Exercise prompt:
An exact transcription of all the records below is required, without any images.

Records shown:
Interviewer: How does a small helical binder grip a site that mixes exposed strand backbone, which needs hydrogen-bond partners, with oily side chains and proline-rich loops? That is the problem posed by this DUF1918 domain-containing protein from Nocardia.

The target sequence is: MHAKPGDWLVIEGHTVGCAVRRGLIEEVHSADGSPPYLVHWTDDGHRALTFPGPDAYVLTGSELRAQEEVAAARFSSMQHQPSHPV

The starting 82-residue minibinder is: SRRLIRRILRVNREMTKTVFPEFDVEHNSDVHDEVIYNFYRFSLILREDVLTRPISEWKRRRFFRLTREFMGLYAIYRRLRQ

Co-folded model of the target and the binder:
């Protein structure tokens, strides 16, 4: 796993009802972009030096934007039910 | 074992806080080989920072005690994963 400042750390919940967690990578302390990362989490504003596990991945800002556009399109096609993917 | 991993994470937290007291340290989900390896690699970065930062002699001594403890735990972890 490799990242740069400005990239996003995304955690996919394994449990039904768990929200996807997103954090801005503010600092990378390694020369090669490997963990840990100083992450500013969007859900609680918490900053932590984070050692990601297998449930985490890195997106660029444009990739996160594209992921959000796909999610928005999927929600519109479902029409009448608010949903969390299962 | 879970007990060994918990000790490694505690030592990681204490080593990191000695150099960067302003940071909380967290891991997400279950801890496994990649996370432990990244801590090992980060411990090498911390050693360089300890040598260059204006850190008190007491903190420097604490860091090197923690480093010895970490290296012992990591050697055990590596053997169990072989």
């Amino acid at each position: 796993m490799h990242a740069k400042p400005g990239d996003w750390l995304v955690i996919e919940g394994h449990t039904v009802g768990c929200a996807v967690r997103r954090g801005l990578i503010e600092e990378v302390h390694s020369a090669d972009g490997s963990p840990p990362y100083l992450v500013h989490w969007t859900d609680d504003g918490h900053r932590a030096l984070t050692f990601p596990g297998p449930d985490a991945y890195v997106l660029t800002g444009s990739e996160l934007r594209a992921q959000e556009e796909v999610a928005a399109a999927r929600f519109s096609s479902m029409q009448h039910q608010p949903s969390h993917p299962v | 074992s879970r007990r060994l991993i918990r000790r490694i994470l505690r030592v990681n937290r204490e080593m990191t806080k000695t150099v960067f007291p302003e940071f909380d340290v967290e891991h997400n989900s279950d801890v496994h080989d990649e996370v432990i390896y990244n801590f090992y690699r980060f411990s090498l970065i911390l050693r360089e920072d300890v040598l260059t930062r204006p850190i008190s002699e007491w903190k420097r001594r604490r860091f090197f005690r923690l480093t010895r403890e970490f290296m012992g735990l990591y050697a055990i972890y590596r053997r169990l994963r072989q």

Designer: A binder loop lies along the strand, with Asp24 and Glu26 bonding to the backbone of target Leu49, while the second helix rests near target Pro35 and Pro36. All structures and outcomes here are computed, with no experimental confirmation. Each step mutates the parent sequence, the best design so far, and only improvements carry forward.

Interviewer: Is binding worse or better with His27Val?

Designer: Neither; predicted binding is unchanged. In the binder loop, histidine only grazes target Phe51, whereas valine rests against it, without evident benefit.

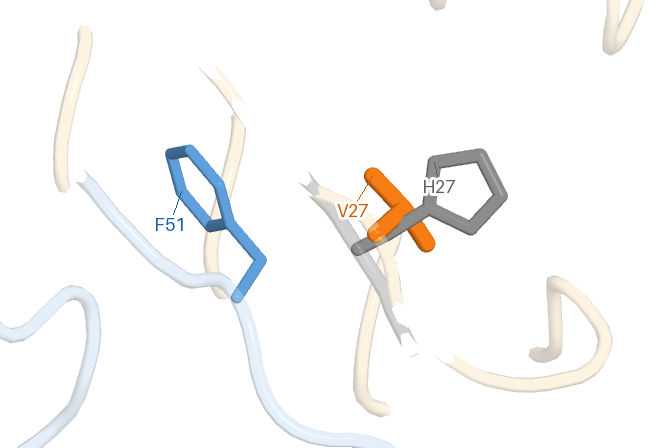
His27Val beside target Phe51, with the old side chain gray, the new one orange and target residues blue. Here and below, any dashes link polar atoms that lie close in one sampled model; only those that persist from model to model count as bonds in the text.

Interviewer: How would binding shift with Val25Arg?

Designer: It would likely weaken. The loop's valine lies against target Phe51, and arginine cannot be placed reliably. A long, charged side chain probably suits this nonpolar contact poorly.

Solution below:
Interviewer: How does a small helical binder grip a site that mixes exposed strand backbone, which needs hydrogen-bond partners, with oily side chains and proline-rich loops? That is the problem posed by this DUF1918 domain-containing protein from Nocardia.

The target sequence is: MHAKPGDWLVIEGHTVGCAVRRGLIEEVHSADGSPPYLVHWTDDGHRALTFPGPDAYVLTGSELRAQEEVAAARFSSMQHQPSHPV

The starting 82-residue minibinder is: SRRLIRRILRVNREMTKTVFPEFDVEHNSDVHDEVIYNFYRFSLILREDVLTRPISEWKRRRFFRLTREFMGLYAIYRRLRQ

Co-folded model of the target and the binder:
């Protein structure tokens, strides 16, 4: 796993009802972009030096934007039910 | 074992806080080989920072005690994963 400042750390919940967690990578302390990362989490504003596990991945800002556009399109096609993917 | 991993994470937290007291340290989900390896690699970065930062002699001594403890735990972890 490799990242740069400005990239996003995304955690996919394994449990039904768990929200996807997103954090801005503010600092990378390694020369090669490997963990840990100083992450500013969007859900609680918490900053932590984070050692990601297998449930985490890195997106660029444009990739996160594209992921959000796909999610928005999927929600519109479902029409009448608010949903969390299962 | 879970007990060994918990000790490694505690030592990681204490080593990191000695150099960067302003940071909380967290891991997400279950801890496994990649996370432990990244801590090992980060411990090498911390050693360089300890040598260059204006850190008190007491903190420097604490860091090197923690480093010895970490290296012992990591050697055990590596053997169990072989």
């Amino acid at each position: 796993m490799h990242a740069k400042p400005g990239d996003w750390l995304v955690i996919e919940g394994h449990t039904v009802g768990c929200a996807v967690r997103r954090g801005l990578i503010e600092e990378v302390h390694s020369a090669d972009g490997s963990p840990p990362y100083l992450v500013h989490w969007t859900d609680d504003g918490h900053r932590a030096l984070t050692f990601p596990g297998p449930d985490a991945y890195v997106l660029t800002g444009s990739e996160l934007r594209a992921q959000e556009e796909v999610a928005a399109a999927r929600f519109s096609s479902m029409q009448h039910q608010p949903s969390h993917p299962v | 074992s879970r007990r060994l991993i918990r000790r490694i994470l505690r030592v990681n937290r204490e080593m990191t806080k000695t150099v960067f007291p302003e940071f909380d340290v967290e891991h997400n989900s279950d801890v496994h080989d990649e996370v432990i390896y990244n801590f090992y690699r980060f411990s090498l970065i911390l050693r360089e920072d300890v040598l260059t930062r204006p850190i008190s002699e007491w903190k420097r001594r604490r860091f090197f005690r923690l480093t010895r403890e970490f290296m012992g735990l990591y050697a055990i972890y590596r053997r169990l994963r072989q």

Designer: A binder loop lies along the strand, with Asp24 and Glu26 bonding to the backbone of target Leu49, while the second helix rests near target Pro35 and Pro36. All structures and outcomes here are computed, with no experimental confirmation. Each step mutates the parent sequence, the best design so far, and only improvements carry forward.

Interviewer: Is binding worse or better with His27Val?

Designer: Neither; predicted binding is unchanged. In the binder loop, histidine only grazes target Phe51, whereas valine rests against it, without evident benefit.

His27Val beside target Phe51, with the old side chain gray, the new one orange and target residues blue. Here and below, any dashes link polar atoms that lie close in one sampled model; only those that persist from model to model count as bonds in the text.

Interviewer: How would binding shift with Val25Arg?

Designer: It would likely weaken. The loop's valine lies against target Phe51, and arginine cannot be placed reliably. A long, charged side chain probably suits this nonpolar contact poorly.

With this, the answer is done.